[SUPPLIED ENTRIES]
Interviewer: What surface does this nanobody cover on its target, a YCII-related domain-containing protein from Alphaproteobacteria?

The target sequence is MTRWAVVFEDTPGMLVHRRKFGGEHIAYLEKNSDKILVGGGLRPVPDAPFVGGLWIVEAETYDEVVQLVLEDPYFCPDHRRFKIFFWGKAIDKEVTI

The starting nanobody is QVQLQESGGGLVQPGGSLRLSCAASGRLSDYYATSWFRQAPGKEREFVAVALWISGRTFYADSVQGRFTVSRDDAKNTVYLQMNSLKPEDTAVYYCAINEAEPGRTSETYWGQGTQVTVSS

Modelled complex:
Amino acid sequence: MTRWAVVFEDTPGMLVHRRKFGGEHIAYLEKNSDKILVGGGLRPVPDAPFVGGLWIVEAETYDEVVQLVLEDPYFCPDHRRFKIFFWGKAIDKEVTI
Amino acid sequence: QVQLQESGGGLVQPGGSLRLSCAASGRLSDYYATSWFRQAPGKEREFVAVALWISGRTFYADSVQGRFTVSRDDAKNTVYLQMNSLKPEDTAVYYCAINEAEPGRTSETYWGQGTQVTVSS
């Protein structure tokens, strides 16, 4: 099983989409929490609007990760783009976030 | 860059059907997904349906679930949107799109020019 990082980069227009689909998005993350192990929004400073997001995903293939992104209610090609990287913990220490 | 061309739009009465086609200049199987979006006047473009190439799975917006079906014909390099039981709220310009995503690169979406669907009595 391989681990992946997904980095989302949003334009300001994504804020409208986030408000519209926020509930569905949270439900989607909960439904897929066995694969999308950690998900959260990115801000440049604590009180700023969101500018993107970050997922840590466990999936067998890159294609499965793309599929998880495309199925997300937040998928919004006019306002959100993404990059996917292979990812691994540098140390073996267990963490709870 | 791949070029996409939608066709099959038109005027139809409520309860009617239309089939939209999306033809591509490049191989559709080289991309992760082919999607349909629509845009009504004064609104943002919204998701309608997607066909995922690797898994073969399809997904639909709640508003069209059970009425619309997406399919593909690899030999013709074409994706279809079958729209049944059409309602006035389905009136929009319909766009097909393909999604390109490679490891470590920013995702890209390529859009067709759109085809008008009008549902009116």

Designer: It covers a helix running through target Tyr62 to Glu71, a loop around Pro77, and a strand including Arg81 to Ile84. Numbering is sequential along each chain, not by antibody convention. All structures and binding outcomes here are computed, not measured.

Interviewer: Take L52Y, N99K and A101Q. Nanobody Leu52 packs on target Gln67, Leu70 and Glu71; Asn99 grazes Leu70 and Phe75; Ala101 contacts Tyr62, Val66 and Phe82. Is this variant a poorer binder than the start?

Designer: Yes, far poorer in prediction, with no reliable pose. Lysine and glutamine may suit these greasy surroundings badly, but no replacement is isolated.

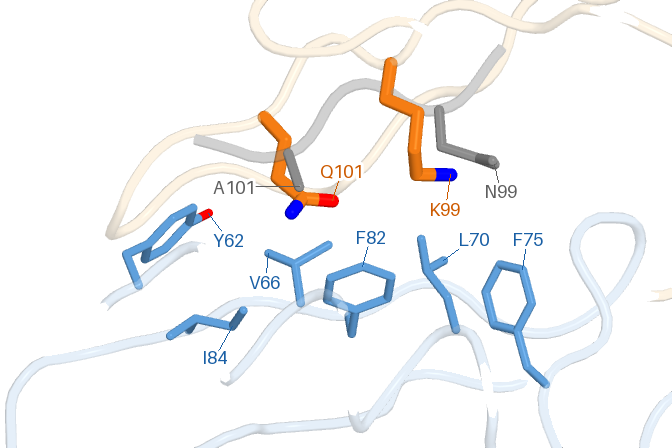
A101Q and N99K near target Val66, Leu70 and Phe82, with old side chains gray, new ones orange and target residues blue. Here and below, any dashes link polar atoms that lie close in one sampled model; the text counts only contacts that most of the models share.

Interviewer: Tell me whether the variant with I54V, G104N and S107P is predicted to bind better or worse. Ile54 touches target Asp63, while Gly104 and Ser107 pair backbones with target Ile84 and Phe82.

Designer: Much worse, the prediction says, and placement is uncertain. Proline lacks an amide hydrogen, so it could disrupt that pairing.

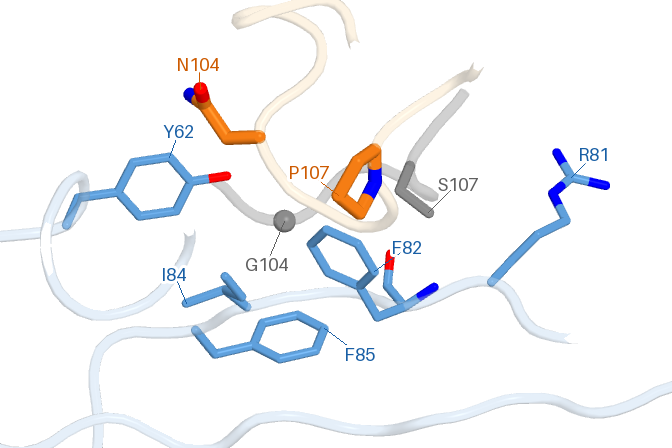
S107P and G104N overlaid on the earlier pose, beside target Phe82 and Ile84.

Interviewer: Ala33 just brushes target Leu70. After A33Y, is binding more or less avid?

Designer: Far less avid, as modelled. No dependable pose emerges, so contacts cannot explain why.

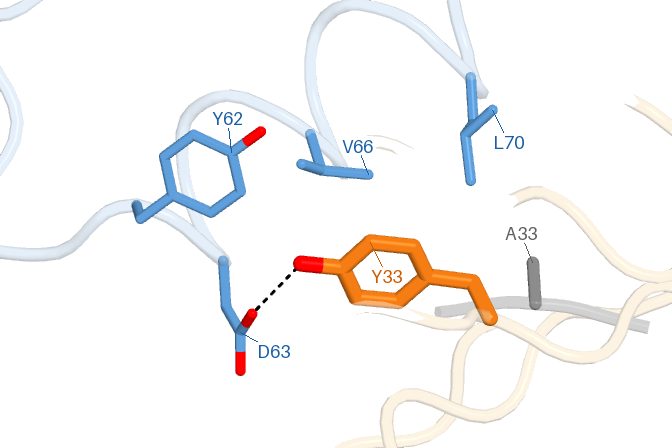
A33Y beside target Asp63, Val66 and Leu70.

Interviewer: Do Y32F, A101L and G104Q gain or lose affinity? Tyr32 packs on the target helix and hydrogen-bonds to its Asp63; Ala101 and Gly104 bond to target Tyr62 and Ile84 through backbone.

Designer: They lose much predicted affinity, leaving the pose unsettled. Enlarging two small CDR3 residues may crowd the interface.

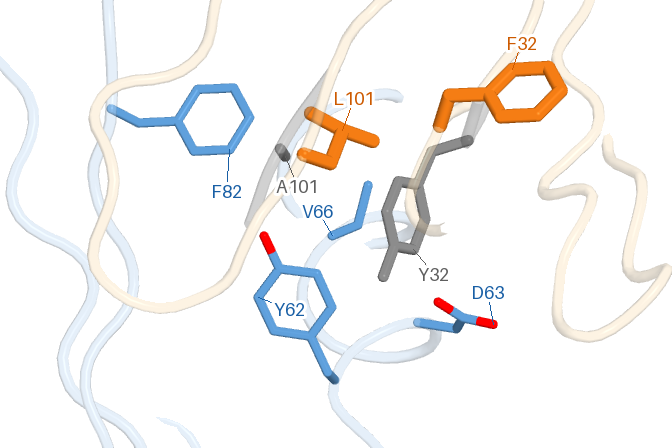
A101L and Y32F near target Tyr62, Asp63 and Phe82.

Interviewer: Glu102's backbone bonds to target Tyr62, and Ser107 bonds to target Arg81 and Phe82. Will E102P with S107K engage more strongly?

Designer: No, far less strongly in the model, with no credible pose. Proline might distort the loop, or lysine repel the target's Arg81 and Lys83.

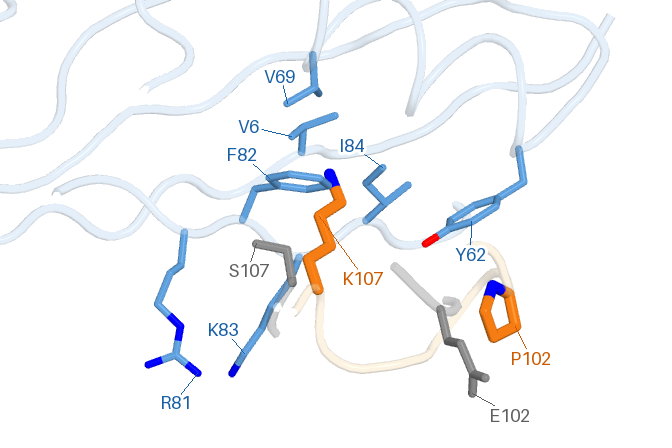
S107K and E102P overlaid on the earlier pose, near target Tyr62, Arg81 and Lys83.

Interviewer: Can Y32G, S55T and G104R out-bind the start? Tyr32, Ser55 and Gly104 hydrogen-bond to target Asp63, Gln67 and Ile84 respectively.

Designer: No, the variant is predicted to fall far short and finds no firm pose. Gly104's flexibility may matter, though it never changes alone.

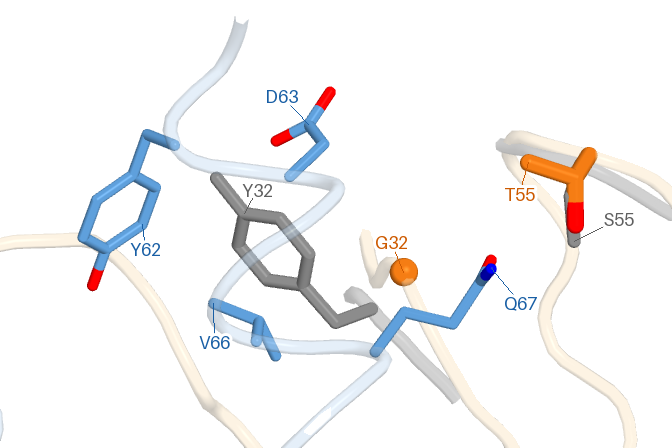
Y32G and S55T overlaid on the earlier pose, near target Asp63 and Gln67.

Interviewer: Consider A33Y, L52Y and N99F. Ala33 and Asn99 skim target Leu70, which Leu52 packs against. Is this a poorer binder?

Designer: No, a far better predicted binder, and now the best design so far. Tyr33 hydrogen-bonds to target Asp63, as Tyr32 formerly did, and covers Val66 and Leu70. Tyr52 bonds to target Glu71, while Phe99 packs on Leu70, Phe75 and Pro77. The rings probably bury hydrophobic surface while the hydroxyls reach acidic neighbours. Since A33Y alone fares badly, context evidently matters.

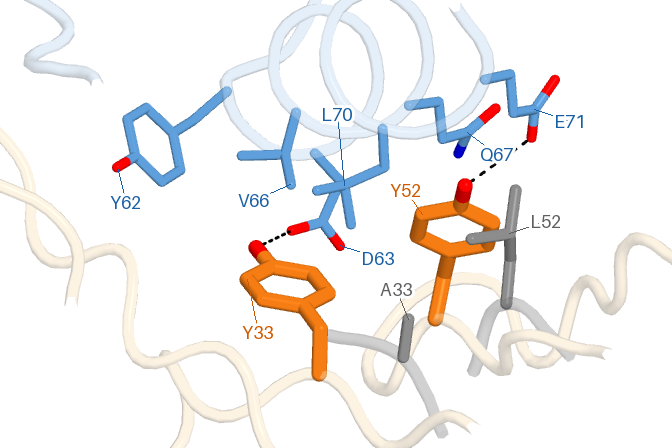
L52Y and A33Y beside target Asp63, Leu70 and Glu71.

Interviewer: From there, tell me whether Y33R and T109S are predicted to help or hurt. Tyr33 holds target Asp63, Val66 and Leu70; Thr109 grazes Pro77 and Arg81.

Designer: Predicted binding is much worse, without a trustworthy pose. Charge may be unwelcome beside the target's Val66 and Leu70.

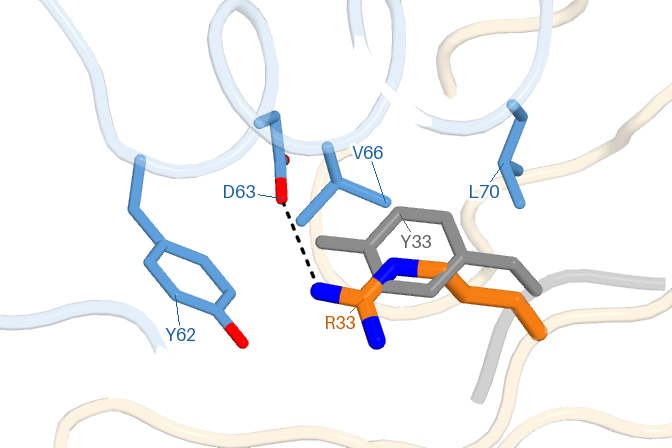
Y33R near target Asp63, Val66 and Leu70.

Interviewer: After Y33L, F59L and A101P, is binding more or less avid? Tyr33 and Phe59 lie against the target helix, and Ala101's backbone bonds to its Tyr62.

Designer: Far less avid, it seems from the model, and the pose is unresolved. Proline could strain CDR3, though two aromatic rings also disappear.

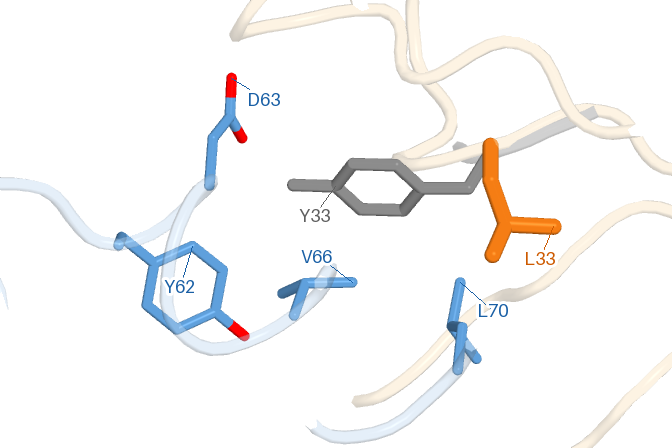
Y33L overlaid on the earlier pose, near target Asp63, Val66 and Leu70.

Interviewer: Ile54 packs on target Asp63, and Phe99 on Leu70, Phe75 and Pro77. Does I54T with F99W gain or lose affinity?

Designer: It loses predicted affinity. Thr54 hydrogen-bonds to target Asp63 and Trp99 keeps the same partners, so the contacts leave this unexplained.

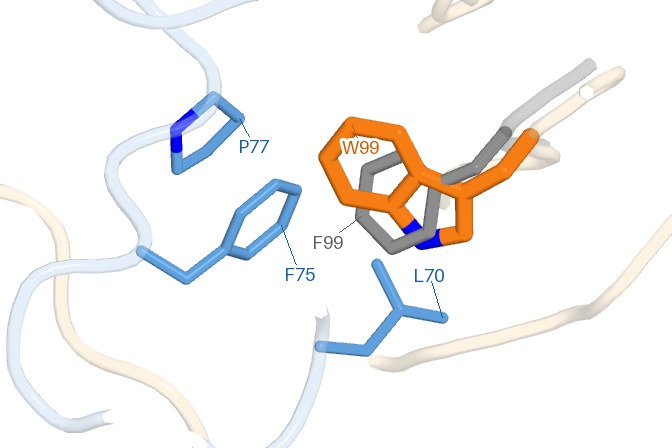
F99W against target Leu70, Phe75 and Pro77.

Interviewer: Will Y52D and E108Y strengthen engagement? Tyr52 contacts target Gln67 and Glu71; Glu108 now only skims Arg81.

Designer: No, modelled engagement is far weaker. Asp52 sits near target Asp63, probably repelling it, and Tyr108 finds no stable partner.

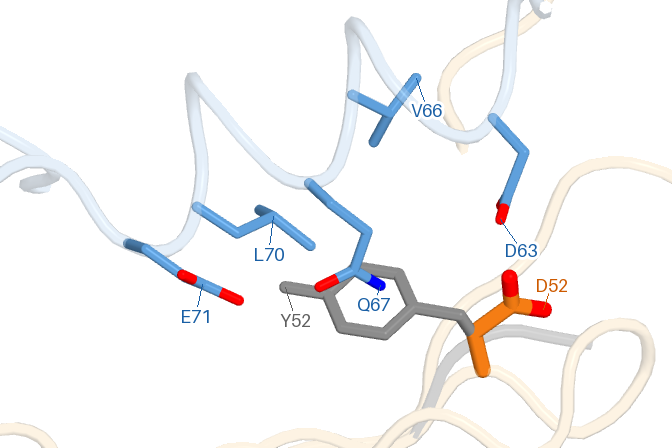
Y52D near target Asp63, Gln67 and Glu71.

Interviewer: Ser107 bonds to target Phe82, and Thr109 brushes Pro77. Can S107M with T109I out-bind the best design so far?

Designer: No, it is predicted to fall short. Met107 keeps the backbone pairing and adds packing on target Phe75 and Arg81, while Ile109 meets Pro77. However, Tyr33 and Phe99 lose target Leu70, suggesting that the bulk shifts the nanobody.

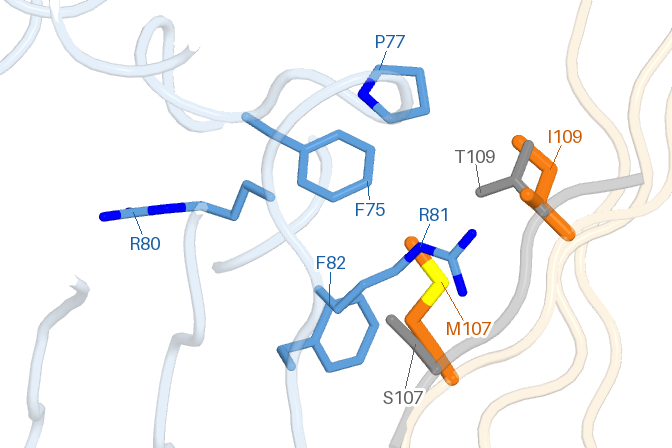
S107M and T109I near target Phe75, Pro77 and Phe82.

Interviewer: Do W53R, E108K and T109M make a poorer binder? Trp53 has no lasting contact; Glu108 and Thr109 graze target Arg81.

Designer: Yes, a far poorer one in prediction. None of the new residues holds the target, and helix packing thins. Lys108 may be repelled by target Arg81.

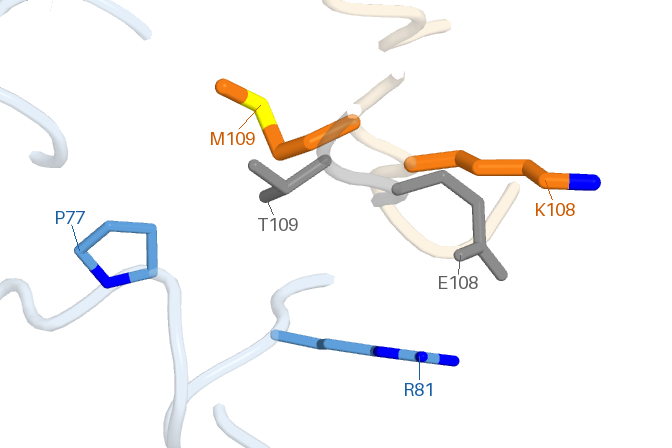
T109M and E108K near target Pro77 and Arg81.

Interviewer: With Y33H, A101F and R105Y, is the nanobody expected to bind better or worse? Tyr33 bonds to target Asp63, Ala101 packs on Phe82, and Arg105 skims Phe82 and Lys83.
[/SUPPLIED ENTRIES]
# [YOUR TASK]
In the entries above, find the line containing "Interviewer: Do W53R, E108K"; transcribe exactly that line and every line after it through the end, and only those, omitting pictures.

# [ANSWER SPACE]
Interviewer: Do W53R, E108K and T109M make a poorer binder? Trp53 has no lasting contact; Glu108 and Thr109 graze target Arg81.

Designer: Yes, a far poorer one in prediction. None of the new residues holds the target, and helix packing thins. Lys108 may be repelled by target Arg81.

T109M and E108K near target Pro77 and Arg81.

Interviewer: With Y33H, A101F and R105Y, is the nanobody expected to bind better or worse? Tyr33 bonds to target Asp63, Ala101 packs on Phe82, and Arg105 skims Phe82 and Lys83.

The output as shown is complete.